(Data extracted from a collection)
════════════════════

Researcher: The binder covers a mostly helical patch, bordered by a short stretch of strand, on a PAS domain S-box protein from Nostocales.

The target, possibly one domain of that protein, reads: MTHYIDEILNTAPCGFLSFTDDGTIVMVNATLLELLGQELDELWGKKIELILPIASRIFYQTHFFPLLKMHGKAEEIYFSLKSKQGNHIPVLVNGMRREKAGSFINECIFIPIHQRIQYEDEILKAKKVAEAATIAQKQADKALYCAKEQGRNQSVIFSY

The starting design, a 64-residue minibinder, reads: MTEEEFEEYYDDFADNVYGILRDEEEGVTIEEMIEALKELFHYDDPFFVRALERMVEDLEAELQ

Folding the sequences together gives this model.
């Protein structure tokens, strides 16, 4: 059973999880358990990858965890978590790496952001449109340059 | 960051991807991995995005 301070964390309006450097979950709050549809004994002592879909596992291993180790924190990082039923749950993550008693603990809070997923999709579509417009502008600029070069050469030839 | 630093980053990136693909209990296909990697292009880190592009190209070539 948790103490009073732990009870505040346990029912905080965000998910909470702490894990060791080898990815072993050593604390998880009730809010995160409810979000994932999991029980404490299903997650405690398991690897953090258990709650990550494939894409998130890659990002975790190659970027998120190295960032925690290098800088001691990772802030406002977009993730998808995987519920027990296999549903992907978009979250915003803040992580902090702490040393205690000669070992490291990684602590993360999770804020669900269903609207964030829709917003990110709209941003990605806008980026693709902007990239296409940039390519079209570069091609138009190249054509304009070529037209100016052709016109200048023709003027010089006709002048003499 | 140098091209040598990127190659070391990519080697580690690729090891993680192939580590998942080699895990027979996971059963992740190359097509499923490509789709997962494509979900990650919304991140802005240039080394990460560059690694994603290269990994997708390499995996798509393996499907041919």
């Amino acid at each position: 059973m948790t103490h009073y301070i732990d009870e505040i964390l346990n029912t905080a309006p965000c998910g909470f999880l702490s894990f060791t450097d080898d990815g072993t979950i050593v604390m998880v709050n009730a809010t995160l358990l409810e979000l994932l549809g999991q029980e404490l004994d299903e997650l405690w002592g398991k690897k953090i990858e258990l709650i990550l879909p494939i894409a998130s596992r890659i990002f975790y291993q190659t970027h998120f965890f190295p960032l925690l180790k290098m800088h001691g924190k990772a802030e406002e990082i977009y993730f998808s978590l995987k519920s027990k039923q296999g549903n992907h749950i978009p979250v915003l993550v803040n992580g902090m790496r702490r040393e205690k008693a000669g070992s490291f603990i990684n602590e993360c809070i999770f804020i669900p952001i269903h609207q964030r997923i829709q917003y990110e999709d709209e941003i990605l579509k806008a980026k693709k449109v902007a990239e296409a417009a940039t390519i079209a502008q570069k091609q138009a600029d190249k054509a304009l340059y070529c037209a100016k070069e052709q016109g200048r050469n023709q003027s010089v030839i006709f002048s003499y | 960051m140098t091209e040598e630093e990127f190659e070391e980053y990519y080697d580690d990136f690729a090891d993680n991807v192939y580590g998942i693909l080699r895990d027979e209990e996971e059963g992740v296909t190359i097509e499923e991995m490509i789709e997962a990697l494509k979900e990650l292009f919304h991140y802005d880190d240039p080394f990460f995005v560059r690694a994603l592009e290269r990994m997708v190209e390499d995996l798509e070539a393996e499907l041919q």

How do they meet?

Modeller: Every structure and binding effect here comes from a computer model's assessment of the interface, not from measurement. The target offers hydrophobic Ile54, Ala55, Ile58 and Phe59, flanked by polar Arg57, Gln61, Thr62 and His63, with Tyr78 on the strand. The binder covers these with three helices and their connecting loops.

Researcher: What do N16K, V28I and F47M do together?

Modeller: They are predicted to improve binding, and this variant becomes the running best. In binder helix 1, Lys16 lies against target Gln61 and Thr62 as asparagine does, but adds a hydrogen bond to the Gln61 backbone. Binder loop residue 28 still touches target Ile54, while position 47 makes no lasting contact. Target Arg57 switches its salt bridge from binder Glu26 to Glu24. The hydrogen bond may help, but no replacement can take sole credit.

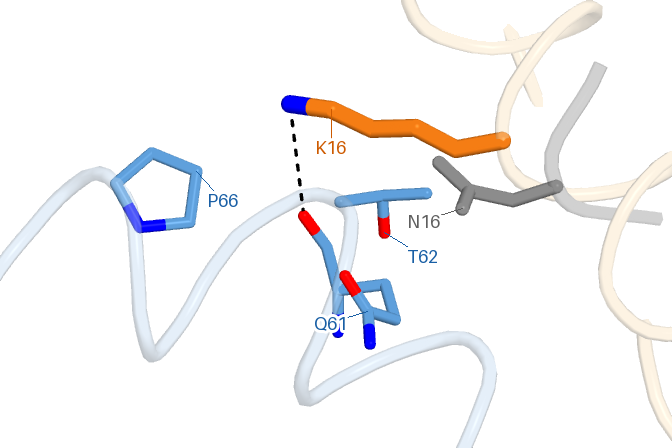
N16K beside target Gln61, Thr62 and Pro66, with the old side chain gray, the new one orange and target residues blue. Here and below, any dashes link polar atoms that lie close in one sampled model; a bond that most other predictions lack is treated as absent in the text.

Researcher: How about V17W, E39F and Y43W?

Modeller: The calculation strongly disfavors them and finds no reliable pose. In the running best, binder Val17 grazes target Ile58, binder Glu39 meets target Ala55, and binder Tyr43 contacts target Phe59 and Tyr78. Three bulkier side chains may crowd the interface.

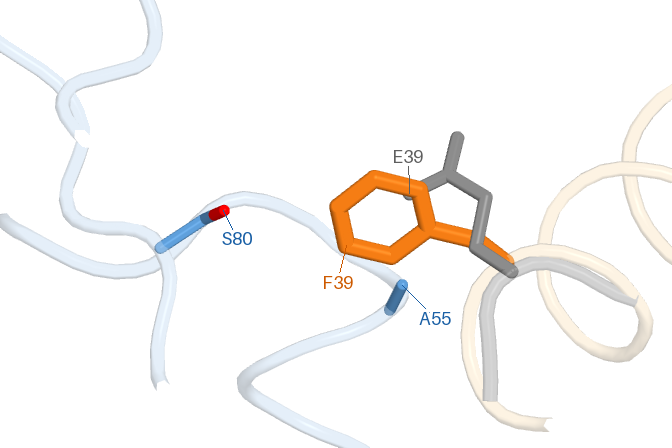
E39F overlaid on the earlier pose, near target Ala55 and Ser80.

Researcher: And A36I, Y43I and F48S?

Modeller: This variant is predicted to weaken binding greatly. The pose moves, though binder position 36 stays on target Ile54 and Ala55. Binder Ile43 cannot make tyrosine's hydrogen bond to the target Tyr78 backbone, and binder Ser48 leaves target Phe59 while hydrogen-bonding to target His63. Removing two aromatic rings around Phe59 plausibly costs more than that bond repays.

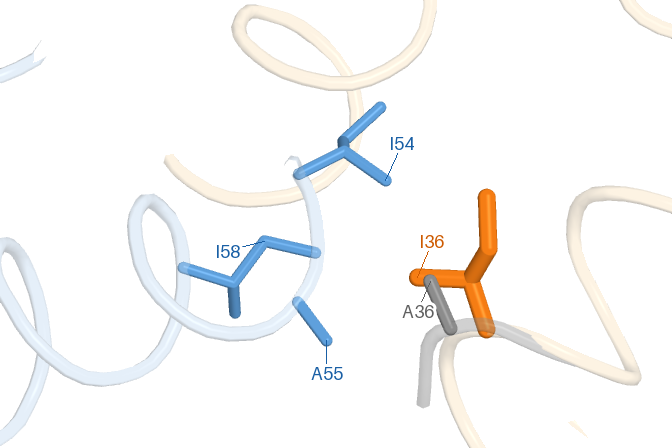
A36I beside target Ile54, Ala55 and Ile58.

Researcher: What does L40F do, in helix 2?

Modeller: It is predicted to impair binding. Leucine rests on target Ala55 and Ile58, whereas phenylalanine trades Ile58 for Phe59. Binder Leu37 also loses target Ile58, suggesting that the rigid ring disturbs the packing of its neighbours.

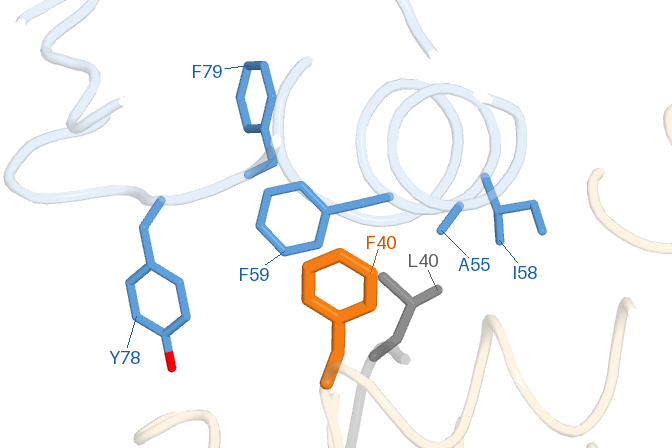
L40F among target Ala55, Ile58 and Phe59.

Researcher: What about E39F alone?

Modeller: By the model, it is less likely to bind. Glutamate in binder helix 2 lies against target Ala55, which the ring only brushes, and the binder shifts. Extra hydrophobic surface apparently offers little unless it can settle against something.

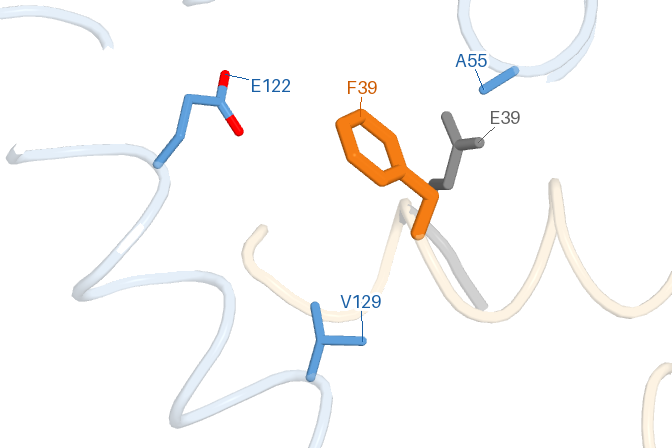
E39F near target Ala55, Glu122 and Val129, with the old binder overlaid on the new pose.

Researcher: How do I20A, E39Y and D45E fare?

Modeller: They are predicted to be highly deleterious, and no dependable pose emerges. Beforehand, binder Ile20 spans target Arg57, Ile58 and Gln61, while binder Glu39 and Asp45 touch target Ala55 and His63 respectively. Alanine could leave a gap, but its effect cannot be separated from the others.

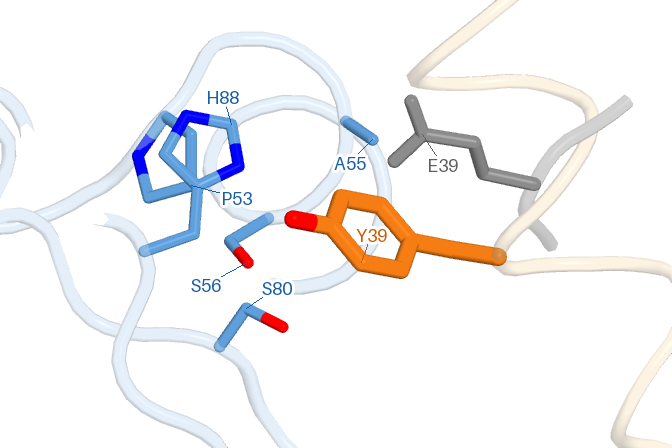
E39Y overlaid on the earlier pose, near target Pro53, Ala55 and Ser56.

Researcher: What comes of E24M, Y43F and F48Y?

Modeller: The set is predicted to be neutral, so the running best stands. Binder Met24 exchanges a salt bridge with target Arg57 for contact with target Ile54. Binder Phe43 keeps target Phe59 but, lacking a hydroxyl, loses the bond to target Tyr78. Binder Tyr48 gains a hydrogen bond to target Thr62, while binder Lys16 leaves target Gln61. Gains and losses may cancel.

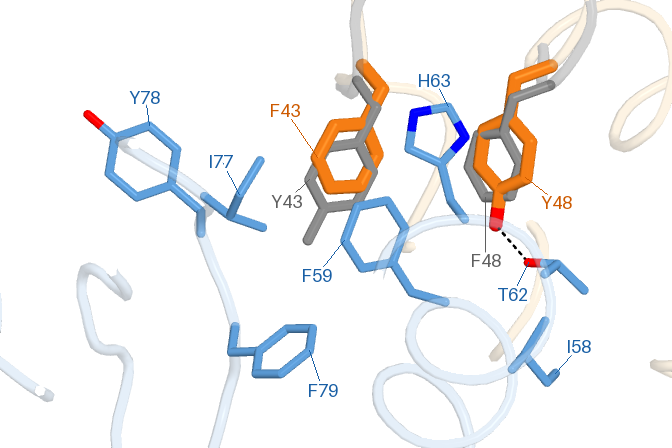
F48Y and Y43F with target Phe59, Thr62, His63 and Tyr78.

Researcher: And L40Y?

════════════════════

Activity
Beginning with the first line above, could you copy every line exactly, up to and including the one with "Folding the sequences"?

Reply
Researcher: The binder covers a mostly helical patch, bordered by a short stretch of strand, on a PAS domain S-box protein from Nostocales.

The target, possibly one domain of that protein, reads: MTHYIDEILNTAPCGFLSFTDDGTIVMVNATLLELLGQELDELWGKKIELILPIASRIFYQTHFFPLLKMHGKAEEIYFSLKSKQGNHIPVLVNGMRREKAGSFINECIFIPIHQRIQYEDEILKAKKVAEAATIAQKQADKALYCAKEQGRNQSVIFSY

The starting design, a 64-residue minibinder, reads: MTEEEFEEYYDDFADNVYGILRDEEEGVTIEEMIEALKELFHYDDPFFVRALERMVEDLEAELQ

Folding the sequences together gives this model.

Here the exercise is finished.